Financing a pool can be a challenge due to both the upfront expenses of installing the pool and the long-term maintenance costs. Let’s dive into what you should know for financing a pool.
The costs associated with building a pool
While the average national cost of building a pool is around $20,000, the total cost of installing a pool can vary greatly based on your pool type, upgrades, size, landscaping, and other factors. Here is a breakdown of the main costs associated with building a pool.
Installing a pool involves paying for excavation, labor, pool materials, and more. You might need to level a yard and install plumbing or electricity.

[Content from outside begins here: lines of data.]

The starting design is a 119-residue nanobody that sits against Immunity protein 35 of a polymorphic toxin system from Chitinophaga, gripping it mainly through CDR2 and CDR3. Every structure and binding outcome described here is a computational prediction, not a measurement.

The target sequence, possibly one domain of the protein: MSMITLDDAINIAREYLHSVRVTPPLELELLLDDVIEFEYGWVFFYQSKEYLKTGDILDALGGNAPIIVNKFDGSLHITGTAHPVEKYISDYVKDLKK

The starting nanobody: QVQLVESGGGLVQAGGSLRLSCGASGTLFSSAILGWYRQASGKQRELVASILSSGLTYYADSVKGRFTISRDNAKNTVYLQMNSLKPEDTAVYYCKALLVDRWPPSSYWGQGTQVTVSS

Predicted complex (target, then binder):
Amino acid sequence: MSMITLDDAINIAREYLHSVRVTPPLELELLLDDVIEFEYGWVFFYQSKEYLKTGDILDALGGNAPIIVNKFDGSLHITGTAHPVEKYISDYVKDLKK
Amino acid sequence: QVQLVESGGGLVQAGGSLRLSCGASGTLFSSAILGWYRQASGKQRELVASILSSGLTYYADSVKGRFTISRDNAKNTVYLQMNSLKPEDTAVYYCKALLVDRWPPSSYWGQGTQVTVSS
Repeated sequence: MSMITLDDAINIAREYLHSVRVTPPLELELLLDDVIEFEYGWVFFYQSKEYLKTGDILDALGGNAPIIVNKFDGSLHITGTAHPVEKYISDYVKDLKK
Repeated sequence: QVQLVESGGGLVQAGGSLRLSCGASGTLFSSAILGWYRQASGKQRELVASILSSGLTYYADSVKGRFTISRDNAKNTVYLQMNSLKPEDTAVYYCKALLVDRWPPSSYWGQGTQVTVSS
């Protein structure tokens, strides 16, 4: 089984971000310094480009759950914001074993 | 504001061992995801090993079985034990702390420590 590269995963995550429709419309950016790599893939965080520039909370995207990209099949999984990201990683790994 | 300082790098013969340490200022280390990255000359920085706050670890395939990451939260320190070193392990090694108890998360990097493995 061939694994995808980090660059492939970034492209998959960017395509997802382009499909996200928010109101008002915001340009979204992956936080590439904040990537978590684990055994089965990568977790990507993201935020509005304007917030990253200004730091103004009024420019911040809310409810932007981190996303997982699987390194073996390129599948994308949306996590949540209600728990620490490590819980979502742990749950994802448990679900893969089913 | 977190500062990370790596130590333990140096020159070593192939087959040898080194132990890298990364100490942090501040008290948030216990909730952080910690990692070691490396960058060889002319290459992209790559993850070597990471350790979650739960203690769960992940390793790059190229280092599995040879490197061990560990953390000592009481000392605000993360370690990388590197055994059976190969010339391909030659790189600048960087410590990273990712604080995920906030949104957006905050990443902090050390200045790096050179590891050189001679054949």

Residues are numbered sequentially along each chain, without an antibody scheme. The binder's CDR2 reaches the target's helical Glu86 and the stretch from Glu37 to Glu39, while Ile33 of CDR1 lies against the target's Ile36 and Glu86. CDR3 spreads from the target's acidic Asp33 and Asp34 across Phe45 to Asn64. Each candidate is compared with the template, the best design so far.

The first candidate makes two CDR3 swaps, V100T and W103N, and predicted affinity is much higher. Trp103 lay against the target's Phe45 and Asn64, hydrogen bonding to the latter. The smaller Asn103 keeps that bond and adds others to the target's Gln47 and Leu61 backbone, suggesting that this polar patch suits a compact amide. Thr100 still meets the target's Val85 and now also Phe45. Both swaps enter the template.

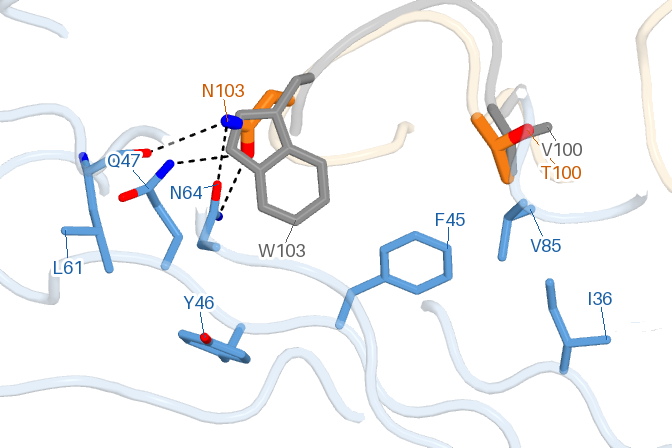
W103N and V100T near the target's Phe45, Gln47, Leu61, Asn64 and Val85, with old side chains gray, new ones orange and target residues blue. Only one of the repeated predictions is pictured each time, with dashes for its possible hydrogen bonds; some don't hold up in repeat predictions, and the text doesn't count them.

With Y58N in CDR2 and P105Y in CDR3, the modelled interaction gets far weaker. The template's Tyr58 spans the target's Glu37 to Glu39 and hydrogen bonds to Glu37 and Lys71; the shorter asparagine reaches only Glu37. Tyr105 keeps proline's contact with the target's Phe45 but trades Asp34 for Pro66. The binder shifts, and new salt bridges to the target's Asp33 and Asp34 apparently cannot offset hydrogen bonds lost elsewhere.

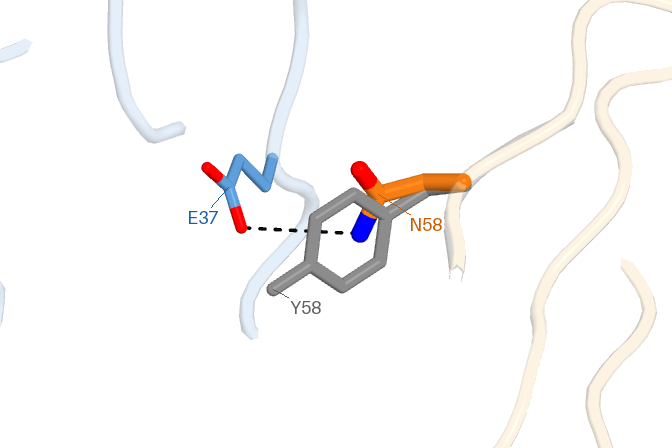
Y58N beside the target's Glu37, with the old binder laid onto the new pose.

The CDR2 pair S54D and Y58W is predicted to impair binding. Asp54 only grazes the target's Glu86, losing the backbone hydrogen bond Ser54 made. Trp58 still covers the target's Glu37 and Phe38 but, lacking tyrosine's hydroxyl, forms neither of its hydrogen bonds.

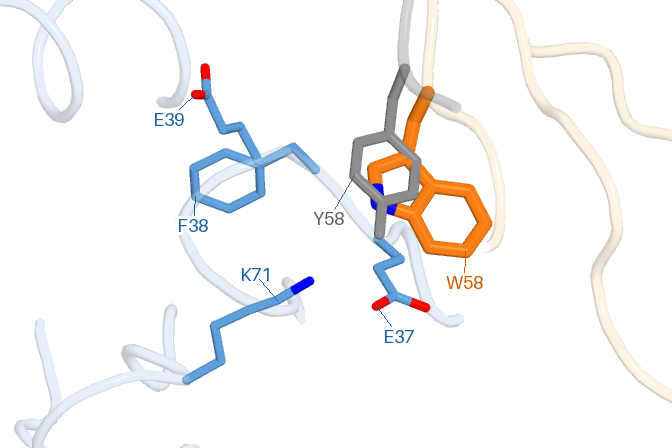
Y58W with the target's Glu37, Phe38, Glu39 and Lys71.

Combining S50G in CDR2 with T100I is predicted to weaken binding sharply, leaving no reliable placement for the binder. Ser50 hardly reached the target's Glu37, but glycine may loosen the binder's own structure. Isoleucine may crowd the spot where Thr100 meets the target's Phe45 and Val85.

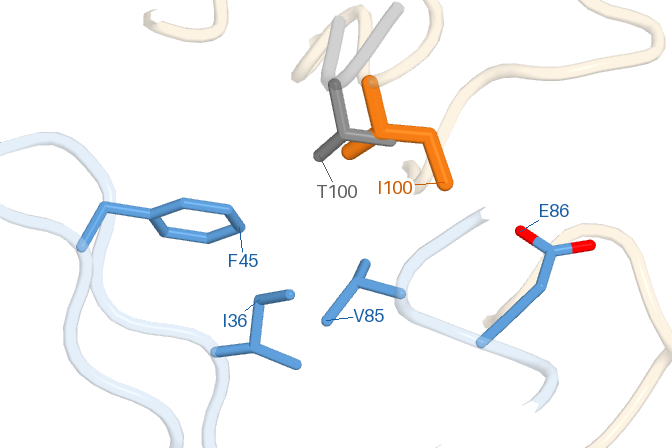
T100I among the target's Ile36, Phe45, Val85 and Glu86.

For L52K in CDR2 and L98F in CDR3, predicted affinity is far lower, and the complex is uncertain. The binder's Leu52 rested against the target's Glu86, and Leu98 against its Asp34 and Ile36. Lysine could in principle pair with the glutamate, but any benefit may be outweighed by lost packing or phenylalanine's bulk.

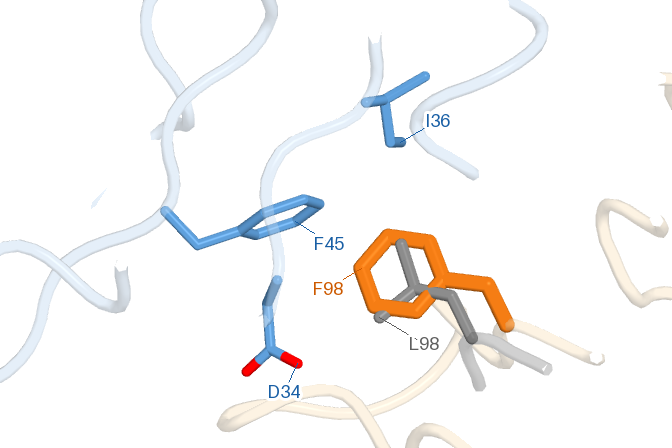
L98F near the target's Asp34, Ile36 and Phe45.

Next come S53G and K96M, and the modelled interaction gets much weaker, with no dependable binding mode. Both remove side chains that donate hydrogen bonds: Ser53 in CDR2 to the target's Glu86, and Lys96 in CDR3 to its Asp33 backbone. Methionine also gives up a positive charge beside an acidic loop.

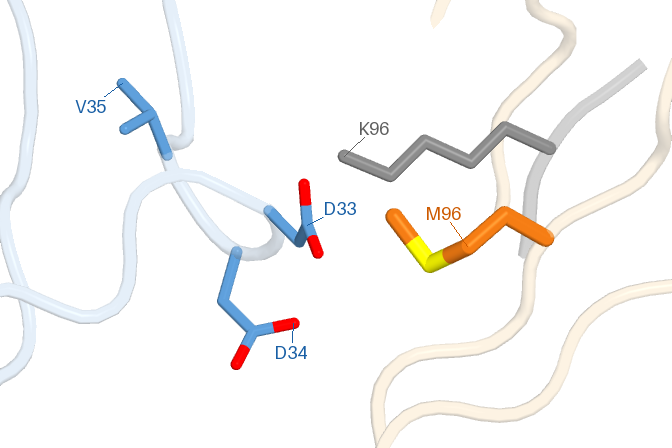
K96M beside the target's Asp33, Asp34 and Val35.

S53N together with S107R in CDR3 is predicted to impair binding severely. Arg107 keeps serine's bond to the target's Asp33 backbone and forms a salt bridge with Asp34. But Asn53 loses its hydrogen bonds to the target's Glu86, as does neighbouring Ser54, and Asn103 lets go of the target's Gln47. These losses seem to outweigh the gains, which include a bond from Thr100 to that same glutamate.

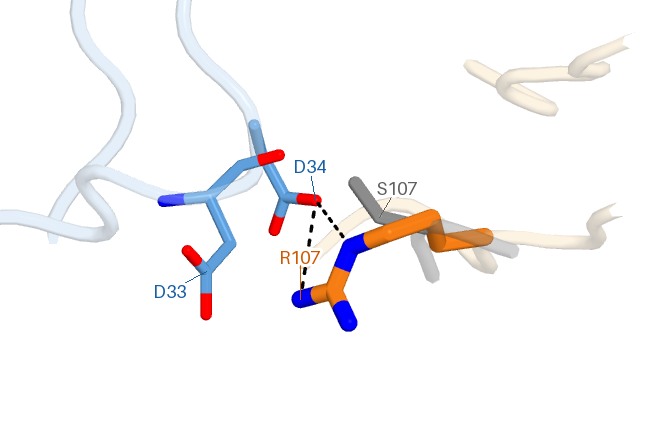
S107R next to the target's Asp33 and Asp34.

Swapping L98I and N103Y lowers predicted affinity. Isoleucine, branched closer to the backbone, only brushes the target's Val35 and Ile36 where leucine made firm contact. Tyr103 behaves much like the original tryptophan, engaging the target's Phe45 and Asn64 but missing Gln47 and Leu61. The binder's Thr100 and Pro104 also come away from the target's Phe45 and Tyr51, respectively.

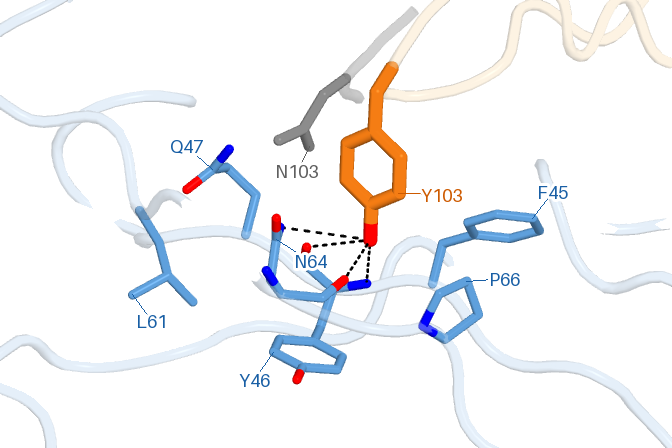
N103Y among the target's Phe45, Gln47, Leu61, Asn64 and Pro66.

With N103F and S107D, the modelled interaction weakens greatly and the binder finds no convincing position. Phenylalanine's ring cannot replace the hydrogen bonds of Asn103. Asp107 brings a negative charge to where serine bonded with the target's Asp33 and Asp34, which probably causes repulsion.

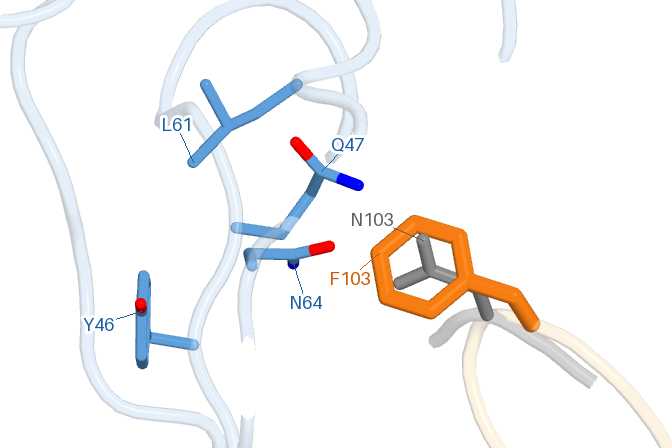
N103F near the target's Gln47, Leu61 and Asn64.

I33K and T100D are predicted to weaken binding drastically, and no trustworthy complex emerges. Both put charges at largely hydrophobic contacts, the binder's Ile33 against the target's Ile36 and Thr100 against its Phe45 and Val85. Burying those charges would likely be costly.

Installing an above ground pool starts at around $2,000 and goes up to $8,000. A semi inground pool will cost more, with minimum costs of $6,000 and going upward to $10,000 in installation fees.
If you want a more luxurious pool, you might opt for a vinyl liner, concrete, or fiberglass pool. These pools can easily cost over $20,000 for installation. A plunge pool or spa will also cost around $20,000.

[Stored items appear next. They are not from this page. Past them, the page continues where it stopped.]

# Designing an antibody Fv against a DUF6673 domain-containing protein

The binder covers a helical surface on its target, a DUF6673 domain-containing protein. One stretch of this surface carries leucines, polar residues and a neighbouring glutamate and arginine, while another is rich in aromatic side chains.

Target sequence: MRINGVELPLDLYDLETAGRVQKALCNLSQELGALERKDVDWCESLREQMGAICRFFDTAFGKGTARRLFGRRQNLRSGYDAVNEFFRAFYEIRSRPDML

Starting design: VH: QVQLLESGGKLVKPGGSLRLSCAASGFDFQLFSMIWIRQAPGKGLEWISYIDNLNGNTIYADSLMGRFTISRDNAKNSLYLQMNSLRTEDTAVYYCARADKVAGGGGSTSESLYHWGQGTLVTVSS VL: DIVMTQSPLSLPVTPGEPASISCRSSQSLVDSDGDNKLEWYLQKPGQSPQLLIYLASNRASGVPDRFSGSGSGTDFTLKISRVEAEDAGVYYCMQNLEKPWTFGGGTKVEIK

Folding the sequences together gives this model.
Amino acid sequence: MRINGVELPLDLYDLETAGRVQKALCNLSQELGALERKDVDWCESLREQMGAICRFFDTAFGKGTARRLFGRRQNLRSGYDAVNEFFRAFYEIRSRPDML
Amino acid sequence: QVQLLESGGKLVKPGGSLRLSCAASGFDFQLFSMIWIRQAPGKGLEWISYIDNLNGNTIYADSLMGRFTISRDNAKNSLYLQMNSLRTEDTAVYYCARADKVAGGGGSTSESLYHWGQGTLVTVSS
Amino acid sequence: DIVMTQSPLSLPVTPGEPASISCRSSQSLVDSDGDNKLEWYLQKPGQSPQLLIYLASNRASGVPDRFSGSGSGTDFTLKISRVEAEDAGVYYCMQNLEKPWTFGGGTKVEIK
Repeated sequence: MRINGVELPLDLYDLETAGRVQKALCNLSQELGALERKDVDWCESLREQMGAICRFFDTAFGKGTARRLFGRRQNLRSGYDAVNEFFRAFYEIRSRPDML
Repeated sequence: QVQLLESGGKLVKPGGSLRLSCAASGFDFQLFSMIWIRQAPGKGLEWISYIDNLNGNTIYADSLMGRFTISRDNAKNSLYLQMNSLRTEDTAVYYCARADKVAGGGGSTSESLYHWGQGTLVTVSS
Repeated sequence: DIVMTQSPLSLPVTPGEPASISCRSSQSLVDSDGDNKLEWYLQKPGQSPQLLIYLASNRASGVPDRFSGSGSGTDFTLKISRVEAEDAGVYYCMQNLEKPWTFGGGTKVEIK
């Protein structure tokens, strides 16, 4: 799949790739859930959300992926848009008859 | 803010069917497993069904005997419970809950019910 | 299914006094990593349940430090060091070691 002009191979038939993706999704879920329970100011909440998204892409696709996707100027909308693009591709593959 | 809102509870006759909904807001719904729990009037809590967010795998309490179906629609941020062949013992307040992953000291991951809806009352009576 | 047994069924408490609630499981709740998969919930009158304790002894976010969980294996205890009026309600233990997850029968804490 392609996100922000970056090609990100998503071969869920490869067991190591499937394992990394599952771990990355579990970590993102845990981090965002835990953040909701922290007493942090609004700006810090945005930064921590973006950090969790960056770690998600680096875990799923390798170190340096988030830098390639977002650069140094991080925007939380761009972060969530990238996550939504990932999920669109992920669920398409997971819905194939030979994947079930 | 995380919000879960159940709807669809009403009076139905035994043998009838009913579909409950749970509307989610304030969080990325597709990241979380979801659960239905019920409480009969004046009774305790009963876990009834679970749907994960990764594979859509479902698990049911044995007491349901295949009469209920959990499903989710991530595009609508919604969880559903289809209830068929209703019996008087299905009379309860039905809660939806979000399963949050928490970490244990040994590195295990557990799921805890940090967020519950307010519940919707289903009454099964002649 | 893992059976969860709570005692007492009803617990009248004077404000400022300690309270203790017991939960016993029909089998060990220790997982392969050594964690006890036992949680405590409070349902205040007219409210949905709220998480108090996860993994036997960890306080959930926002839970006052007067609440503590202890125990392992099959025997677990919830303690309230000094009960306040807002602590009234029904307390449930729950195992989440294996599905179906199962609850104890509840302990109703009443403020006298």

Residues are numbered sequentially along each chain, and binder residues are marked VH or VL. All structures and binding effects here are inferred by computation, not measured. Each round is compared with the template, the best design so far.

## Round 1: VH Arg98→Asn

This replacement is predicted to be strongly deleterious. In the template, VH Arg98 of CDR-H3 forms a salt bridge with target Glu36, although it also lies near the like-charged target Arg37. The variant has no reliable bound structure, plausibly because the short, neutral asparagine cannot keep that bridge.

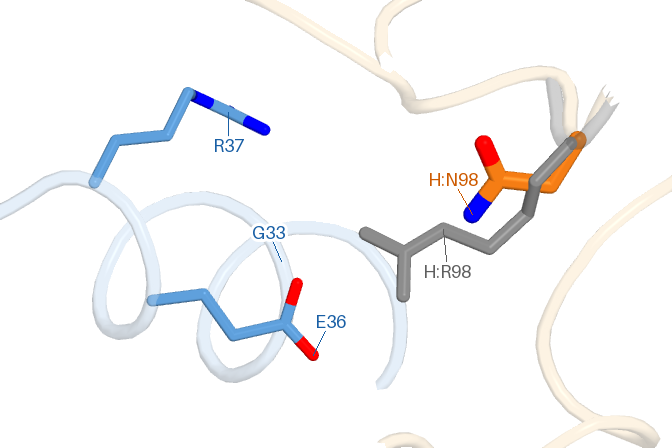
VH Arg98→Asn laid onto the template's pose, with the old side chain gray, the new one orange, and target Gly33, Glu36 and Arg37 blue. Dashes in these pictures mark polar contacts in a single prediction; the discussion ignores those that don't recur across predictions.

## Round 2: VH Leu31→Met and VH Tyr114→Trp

For those seeking to finance an indoor or lagoon pool, expect to pay over $100,000 in installation costs.
Finally, if you’d prefer a saltwater pool, you will need to pay anything from $10,000 to $40,000 for installation if you’re building from scratch. Converting a standard chlorine pool to saltwater will cost less since you only need to pay for installing a saltwater chlorination system, which goes for around $2,000.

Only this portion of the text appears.